The records that follow are to be printed exactly, with no images.

:: Material provided ::
::::::::

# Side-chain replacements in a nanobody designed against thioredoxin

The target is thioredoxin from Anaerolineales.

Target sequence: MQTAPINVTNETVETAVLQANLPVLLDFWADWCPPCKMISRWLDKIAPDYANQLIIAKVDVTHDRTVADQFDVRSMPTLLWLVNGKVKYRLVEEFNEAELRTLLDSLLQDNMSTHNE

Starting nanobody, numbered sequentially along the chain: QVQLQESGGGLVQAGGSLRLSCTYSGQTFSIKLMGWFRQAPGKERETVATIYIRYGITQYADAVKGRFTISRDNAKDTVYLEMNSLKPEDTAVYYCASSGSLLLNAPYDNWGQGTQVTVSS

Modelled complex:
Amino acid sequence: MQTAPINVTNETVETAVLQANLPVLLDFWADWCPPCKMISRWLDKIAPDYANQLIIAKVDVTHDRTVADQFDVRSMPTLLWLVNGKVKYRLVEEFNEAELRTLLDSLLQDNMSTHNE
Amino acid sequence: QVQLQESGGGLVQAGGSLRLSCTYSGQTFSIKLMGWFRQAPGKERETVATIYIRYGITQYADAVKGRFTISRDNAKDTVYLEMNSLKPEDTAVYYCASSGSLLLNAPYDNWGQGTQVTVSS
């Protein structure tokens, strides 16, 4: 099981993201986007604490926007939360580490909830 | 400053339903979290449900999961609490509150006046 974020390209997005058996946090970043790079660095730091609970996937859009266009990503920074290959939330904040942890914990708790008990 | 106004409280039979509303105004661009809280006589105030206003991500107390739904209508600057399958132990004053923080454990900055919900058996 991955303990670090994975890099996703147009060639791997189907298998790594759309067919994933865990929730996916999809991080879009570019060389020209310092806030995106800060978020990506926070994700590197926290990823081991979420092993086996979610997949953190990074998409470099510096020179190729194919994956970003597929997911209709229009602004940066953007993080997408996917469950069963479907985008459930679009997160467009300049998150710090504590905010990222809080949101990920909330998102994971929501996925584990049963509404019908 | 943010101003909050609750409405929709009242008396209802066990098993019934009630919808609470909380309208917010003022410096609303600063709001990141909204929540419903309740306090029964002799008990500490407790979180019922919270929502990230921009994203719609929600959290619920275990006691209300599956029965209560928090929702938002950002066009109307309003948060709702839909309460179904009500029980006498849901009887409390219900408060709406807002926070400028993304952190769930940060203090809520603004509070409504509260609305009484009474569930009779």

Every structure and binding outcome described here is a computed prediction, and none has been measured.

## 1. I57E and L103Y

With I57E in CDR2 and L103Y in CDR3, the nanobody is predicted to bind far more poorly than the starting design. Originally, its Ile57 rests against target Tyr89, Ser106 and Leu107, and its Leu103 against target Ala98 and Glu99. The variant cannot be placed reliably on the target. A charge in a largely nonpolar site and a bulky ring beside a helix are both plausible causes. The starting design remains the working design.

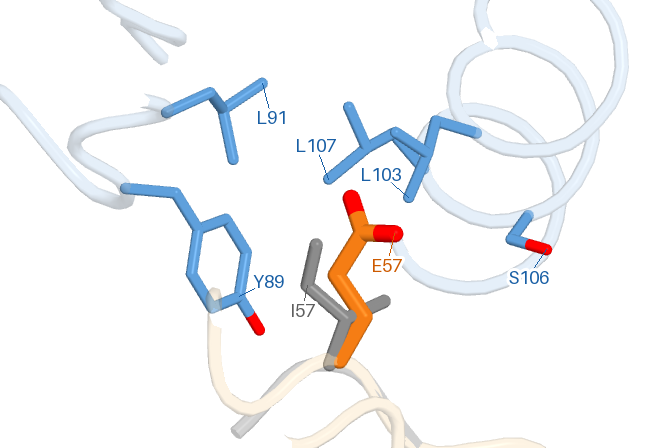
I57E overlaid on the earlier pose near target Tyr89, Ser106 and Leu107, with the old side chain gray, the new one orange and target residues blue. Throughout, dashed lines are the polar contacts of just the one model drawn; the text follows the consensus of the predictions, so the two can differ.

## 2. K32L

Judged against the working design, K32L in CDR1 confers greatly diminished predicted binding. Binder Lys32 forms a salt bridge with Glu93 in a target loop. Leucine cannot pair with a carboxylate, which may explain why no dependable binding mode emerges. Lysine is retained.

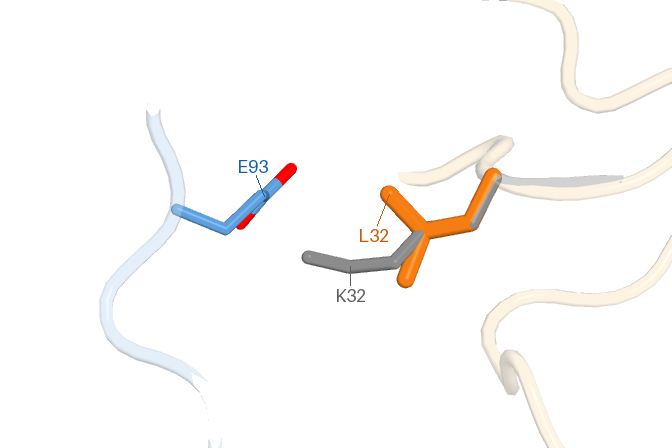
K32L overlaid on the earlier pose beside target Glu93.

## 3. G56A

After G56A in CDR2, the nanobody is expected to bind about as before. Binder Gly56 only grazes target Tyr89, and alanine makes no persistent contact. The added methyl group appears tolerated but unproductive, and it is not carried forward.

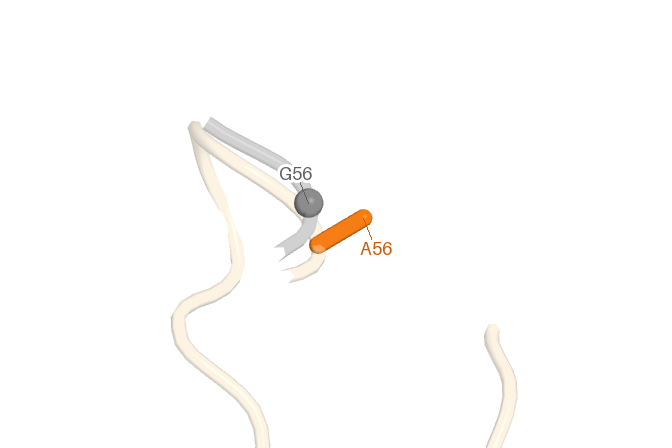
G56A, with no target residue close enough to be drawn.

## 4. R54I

::::::::

:: Exercise answer ::
# Side-chain replacements in a nanobody designed against thioredoxin

The target is thioredoxin from Anaerolineales.

Target sequence: MQTAPINVTNETVETAVLQANLPVLLDFWADWCPPCKMISRWLDKIAPDYANQLIIAKVDVTHDRTVADQFDVRSMPTLLWLVNGKVKYRLVEEFNEAELRTLLDSLLQDNMSTHNE

Starting nanobody, numbered sequentially along the chain: QVQLQESGGGLVQAGGSLRLSCTYSGQTFSIKLMGWFRQAPGKERETVATIYIRYGITQYADAVKGRFTISRDNAKDTVYLEMNSLKPEDTAVYYCASSGSLLLNAPYDNWGQGTQVTVSS

Modelled complex:
Amino acid sequence: MQTAPINVTNETVETAVLQANLPVLLDFWADWCPPCKMISRWLDKIAPDYANQLIIAKVDVTHDRTVADQFDVRSMPTLLWLVNGKVKYRLVEEFNEAELRTLLDSLLQDNMSTHNE
Amino acid sequence: QVQLQESGGGLVQAGGSLRLSCTYSGQTFSIKLMGWFRQAPGKERETVATIYIRYGITQYADAVKGRFTISRDNAKDTVYLEMNSLKPEDTAVYYCASSGSLLLNAPYDNWGQGTQVTVSS
């Protein structure tokens, strides 16, 4: 099981993201986007604490926007939360580490909830 | 400053339903979290449900999961609490509150006046 974020390209997005058996946090970043790079660095730091609970996937859009266009990503920074290959939330904040942890914990708790008990 | 106004409280039979509303105004661009809280006589105030206003991500107390739904209508600057399958132990004053923080454990900055919900058996 991955303990670090994975890099996703147009060639791997189907298998790594759309067919994933865990929730996916999809991080879009570019060389020209310092806030995106800060978020990506926070994700590197926290990823081991979420092993086996979610997949953190990074998409470099510096020179190729194919994956970003597929997911209709229009602004940066953007993080997408996917469950069963479907985008459930679009997160467009300049998150710090504590905010990222809080949101990920909330998102994971929501996925584990049963509404019908 | 943010101003909050609750409405929709009242008396209802066990098993019934009630919808609470909380309208917010003022410096609303600063709001990141909204929540419903309740306090029964002799008990500490407790979180019922919270929502990230921009994203719609929600959290619920275990006691209300599956029965209560928090929702938002950002066009109307309003948060709702839909309460179904009500029980006498849901009887409390219900408060709406807002926070400028993304952190769930940060203090809520603004509070409504509260609305009484009474569930009779």

Every structure and binding outcome described here is a computed prediction, and none has been measured.

## 1. I57E and L103Y

With I57E in CDR2 and L103Y in CDR3, the nanobody is predicted to bind far more poorly than the starting design. Originally, its Ile57 rests against target Tyr89, Ser106 and Leu107, and its Leu103 against target Ala98 and Glu99. The variant cannot be placed reliably on the target. A charge in a largely nonpolar site and a bulky ring beside a helix are both plausible causes. The starting design remains the working design.

I57E overlaid on the earlier pose near target Tyr89, Ser106 and Leu107, with the old side chain gray, the new one orange and target residues blue. Throughout, dashed lines are the polar contacts of just the one model drawn; the text follows the consensus of the predictions, so the two can differ.

## 2. K32L

Judged against the working design, K32L in CDR1 confers greatly diminished predicted binding. Binder Lys32 forms a salt bridge with Glu93 in a target loop. Leucine cannot pair with a carboxylate, which may explain why no dependable binding mode emerges. Lysine is retained.

K32L overlaid on the earlier pose beside target Glu93.

## 3. G56A

After G56A in CDR2, the nanobody is expected to bind about as before. Binder Gly56 only grazes target Tyr89, and alanine makes no persistent contact. The added methyl group appears tolerated but unproductive, and it is not carried forward.

G56A, with no target residue close enough to be drawn.

## 4. R54I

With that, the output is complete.